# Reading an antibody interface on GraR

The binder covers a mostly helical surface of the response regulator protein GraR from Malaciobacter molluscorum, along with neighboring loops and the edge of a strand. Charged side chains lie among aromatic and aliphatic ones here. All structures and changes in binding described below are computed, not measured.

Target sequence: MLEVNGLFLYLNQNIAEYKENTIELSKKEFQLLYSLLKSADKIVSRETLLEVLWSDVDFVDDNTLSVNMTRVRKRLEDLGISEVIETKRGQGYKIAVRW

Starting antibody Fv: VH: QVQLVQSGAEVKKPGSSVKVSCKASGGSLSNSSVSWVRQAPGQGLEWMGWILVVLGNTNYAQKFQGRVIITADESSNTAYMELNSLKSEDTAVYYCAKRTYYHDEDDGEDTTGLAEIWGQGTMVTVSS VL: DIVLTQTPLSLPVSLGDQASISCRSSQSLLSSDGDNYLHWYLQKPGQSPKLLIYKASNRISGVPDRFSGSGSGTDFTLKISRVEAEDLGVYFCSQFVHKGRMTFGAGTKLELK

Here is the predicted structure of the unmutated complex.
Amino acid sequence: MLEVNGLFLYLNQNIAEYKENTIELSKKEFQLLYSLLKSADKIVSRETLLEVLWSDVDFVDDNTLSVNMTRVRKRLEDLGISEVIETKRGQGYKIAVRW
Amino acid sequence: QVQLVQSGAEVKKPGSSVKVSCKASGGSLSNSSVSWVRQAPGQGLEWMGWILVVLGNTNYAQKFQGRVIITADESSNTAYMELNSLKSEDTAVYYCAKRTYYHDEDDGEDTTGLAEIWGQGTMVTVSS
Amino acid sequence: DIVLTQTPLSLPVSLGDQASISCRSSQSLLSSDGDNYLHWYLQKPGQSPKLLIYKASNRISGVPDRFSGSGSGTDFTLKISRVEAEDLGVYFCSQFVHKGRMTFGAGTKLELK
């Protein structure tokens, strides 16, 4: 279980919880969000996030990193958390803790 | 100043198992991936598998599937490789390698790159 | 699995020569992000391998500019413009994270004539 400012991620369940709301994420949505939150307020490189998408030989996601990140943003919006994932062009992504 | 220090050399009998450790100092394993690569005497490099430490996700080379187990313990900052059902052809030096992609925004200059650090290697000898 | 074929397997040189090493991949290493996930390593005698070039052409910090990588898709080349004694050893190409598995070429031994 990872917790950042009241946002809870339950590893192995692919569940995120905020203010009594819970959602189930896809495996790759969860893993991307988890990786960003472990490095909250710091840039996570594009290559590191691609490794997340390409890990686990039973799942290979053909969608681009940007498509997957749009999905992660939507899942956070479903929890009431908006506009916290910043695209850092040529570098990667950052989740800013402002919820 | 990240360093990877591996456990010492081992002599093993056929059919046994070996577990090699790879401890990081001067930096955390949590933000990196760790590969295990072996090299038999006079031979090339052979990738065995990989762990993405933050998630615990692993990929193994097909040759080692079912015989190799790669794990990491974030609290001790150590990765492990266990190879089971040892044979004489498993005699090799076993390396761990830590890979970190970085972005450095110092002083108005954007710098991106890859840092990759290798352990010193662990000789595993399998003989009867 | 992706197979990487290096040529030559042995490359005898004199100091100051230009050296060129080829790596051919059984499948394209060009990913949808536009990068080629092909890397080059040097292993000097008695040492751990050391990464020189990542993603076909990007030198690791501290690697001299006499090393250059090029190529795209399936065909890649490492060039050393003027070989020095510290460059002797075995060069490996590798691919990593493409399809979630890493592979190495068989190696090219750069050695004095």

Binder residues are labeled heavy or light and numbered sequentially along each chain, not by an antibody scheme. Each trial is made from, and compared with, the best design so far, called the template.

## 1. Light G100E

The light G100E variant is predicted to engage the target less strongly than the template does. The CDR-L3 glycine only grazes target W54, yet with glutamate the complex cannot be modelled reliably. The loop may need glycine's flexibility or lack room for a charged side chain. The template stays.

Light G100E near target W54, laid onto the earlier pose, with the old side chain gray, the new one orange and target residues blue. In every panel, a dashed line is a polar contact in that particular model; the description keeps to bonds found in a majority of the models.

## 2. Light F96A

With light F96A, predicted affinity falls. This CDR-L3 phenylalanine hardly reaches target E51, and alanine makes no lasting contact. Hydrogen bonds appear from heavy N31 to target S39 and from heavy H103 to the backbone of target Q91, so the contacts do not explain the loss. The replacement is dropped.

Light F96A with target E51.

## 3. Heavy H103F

****

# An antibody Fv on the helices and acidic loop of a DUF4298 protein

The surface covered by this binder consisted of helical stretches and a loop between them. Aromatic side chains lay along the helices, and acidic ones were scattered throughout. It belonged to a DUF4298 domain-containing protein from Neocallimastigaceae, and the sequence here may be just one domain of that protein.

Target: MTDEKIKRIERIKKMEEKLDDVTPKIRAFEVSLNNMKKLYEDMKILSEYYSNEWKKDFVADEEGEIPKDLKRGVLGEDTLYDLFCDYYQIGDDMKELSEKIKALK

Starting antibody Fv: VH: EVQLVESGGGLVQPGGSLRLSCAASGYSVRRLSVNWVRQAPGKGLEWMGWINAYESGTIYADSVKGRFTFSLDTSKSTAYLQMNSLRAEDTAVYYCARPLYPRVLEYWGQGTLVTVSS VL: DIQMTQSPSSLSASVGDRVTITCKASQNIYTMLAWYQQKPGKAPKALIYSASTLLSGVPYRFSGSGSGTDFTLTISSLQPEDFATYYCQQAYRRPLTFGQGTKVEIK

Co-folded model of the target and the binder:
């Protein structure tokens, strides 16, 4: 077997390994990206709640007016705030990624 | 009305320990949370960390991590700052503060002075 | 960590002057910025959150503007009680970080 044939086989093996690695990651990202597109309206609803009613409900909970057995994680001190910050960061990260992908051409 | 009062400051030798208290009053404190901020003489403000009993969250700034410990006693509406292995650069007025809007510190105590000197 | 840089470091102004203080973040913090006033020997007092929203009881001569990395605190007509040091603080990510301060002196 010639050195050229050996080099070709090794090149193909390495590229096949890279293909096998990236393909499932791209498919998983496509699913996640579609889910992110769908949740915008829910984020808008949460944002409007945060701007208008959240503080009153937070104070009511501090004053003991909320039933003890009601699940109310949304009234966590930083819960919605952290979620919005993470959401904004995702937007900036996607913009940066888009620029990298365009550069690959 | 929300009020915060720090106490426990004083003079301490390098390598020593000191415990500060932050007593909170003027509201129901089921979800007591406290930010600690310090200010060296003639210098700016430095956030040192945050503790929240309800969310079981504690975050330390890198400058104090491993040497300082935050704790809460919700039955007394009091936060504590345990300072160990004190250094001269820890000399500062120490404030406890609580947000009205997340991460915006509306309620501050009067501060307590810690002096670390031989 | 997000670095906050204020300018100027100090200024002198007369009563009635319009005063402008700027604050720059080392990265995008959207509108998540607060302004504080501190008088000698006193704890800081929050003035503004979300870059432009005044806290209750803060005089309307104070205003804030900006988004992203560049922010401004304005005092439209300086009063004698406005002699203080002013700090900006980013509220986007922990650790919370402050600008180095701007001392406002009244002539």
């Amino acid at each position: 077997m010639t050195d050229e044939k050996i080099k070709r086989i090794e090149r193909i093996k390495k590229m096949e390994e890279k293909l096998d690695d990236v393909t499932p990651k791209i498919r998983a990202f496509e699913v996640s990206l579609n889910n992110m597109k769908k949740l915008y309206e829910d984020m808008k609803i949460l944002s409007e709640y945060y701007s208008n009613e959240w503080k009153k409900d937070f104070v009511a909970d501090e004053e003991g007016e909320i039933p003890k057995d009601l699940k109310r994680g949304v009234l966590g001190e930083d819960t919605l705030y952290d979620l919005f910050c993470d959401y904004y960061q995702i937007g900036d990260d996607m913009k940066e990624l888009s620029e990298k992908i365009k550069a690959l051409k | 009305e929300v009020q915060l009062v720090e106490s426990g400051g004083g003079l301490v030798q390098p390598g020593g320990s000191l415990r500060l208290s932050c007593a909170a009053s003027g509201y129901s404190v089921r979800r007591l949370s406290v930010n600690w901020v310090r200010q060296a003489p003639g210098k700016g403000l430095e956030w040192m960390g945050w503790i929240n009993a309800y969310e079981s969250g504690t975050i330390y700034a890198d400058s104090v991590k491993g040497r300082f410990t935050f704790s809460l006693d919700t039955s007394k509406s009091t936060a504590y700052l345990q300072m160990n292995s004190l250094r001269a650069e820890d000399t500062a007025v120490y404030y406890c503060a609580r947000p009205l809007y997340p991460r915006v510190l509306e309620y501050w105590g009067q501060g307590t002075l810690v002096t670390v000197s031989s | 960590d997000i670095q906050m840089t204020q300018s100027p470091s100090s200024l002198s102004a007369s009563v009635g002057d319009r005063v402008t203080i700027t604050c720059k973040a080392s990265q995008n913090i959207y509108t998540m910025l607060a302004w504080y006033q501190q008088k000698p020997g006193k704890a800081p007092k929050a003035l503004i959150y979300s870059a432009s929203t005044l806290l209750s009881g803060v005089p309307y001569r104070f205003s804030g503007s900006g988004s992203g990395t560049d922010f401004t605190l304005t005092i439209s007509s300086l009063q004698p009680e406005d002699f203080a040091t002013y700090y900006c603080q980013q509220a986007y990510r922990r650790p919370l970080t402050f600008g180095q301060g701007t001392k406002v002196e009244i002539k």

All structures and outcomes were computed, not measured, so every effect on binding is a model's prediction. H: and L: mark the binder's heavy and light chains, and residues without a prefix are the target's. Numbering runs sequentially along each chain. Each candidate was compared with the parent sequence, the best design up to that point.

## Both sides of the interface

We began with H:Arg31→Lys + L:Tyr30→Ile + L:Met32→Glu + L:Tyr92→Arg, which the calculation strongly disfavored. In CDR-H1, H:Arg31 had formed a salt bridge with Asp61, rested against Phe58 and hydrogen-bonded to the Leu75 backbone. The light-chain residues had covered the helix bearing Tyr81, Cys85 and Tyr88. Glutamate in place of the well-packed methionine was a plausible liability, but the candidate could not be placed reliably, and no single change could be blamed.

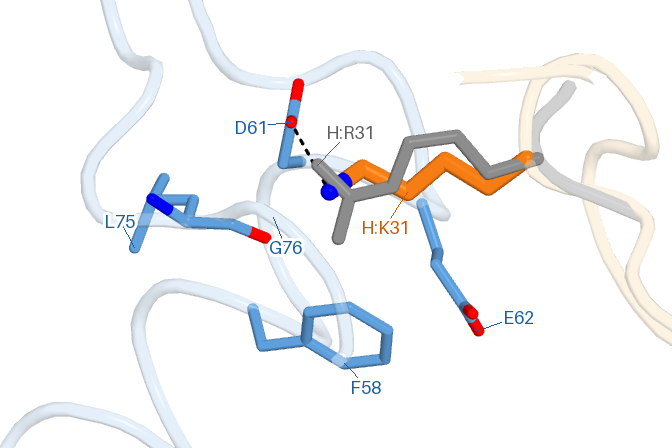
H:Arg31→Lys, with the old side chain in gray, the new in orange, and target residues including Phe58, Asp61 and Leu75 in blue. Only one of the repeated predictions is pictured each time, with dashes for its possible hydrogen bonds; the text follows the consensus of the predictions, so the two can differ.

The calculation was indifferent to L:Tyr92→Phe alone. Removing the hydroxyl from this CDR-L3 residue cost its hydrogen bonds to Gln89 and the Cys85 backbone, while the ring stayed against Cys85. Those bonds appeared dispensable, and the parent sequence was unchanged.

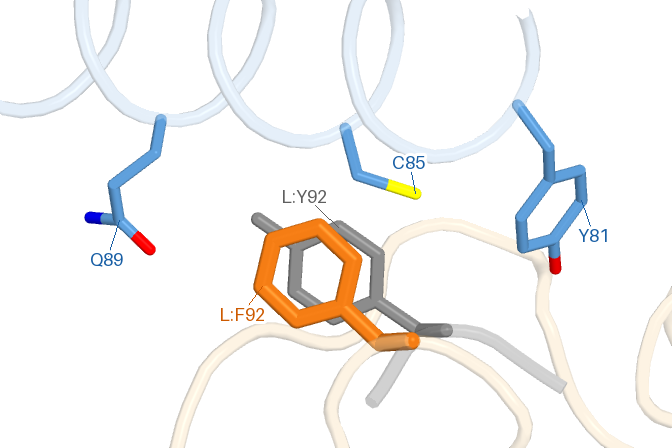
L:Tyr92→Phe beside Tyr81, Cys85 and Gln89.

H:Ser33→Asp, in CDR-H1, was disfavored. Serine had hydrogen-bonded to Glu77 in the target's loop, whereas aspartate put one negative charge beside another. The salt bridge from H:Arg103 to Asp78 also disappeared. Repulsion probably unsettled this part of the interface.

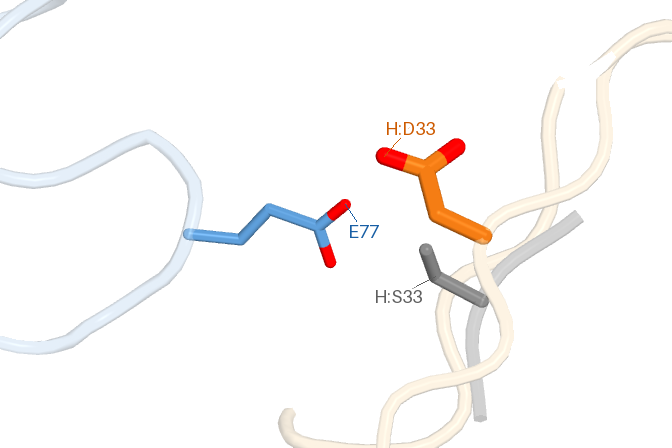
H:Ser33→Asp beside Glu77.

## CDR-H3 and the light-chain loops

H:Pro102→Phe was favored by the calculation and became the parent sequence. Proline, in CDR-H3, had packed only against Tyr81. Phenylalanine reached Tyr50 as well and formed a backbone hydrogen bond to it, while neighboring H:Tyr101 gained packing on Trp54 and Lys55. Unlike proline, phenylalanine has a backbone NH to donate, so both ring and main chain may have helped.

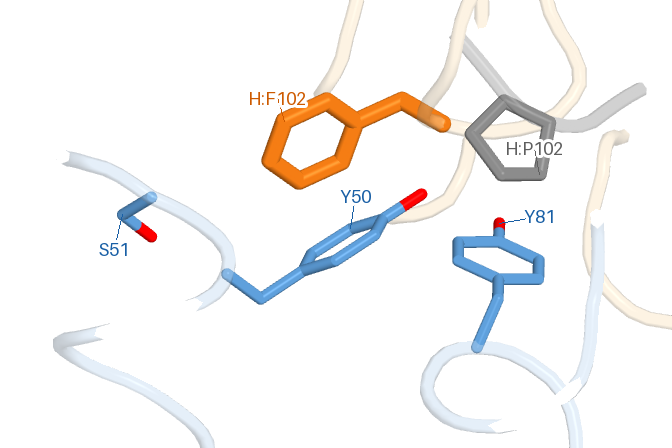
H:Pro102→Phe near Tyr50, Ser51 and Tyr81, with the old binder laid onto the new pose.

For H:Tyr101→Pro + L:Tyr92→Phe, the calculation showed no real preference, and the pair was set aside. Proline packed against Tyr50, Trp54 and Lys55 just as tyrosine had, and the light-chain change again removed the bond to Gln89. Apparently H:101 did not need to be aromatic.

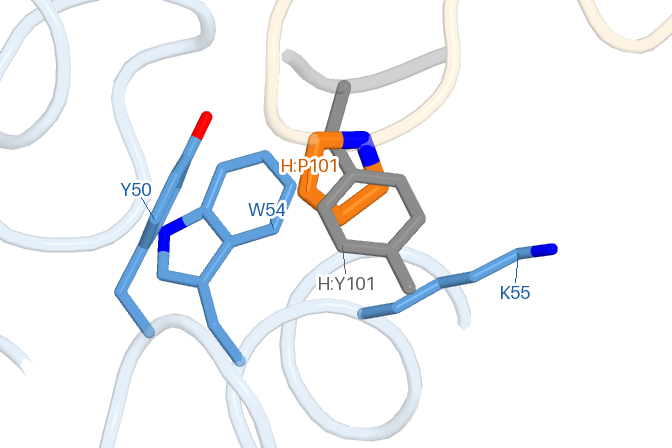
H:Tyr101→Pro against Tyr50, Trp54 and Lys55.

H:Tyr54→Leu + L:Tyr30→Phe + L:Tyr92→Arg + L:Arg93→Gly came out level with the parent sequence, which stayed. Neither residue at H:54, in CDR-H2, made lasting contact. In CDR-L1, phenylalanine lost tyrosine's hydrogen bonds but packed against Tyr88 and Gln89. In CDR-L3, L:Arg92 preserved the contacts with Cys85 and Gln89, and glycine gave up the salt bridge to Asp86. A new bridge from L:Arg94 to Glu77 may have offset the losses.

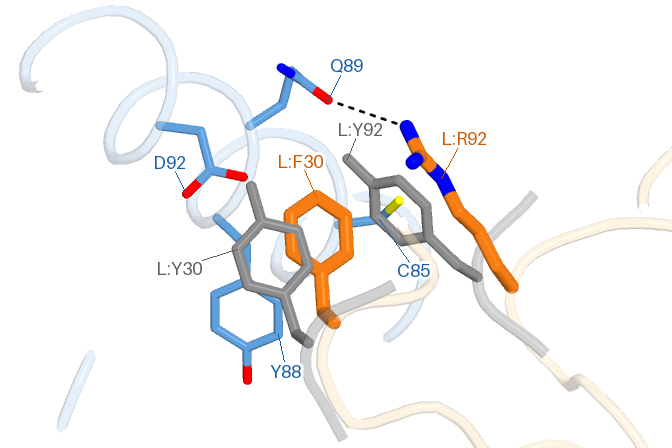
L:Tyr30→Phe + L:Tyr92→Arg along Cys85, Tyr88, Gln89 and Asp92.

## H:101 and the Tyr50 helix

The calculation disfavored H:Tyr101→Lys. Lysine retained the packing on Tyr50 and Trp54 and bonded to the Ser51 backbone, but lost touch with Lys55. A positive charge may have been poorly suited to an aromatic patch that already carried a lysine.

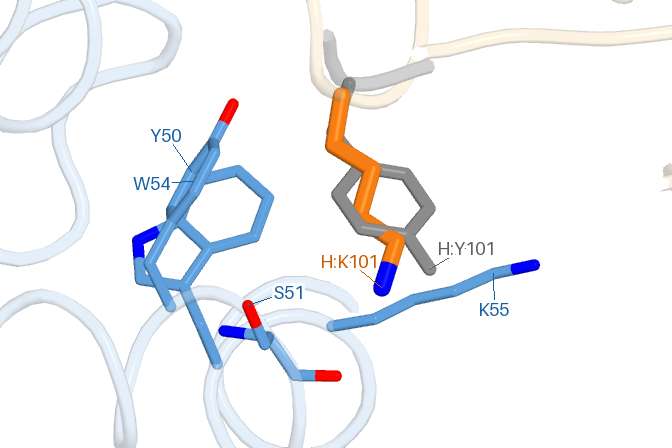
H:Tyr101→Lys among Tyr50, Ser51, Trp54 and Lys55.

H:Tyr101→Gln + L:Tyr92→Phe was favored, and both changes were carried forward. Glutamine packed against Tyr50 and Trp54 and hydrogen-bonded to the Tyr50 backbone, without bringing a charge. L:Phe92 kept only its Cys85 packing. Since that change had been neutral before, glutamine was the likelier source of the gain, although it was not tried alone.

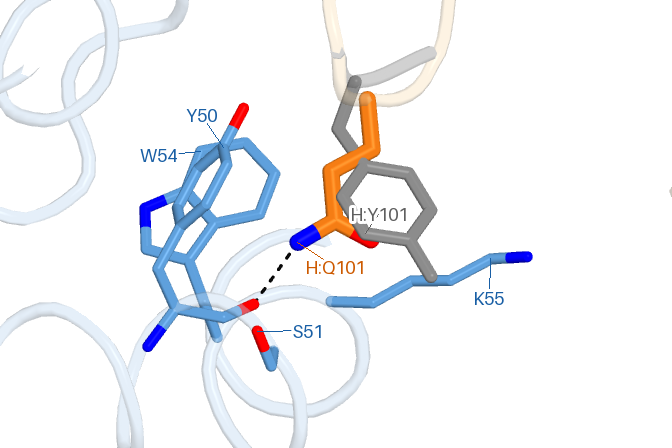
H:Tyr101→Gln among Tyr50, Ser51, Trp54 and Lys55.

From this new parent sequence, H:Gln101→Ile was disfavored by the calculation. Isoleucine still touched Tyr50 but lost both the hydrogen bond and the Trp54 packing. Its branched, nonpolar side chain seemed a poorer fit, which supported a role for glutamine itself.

****

▶ [About this task]:
Everything from the line with "Binder residues are" through the line with "## 3. Heavy H103F" should be written out exactly as it appears above, end lines included, and nothing outside that range.

▶ [Solution for this task]:
Binder residues are labeled heavy or light and numbered sequentially along each chain, not by an antibody scheme. Each trial is made from, and compared with, the best design so far, called the template.

## 1. Light G100E

The light G100E variant is predicted to engage the target less strongly than the template does. The CDR-L3 glycine only grazes target W54, yet with glutamate the complex cannot be modelled reliably. The loop may need glycine's flexibility or lack room for a charged side chain. The template stays.

Light G100E near target W54, laid onto the earlier pose, with the old side chain gray, the new one orange and target residues blue. In every panel, a dashed line is a polar contact in that particular model; the description keeps to bonds found in a majority of the models.

## 2. Light F96A

With light F96A, predicted affinity falls. This CDR-L3 phenylalanine hardly reaches target E51, and alanine makes no lasting contact. Hydrogen bonds appear from heavy N31 to target S39 and from heavy H103 to the backbone of target Q91, so the contacts do not explain the loss. The replacement is dropped.

Light F96A with target E51.

## 3. Heavy H103F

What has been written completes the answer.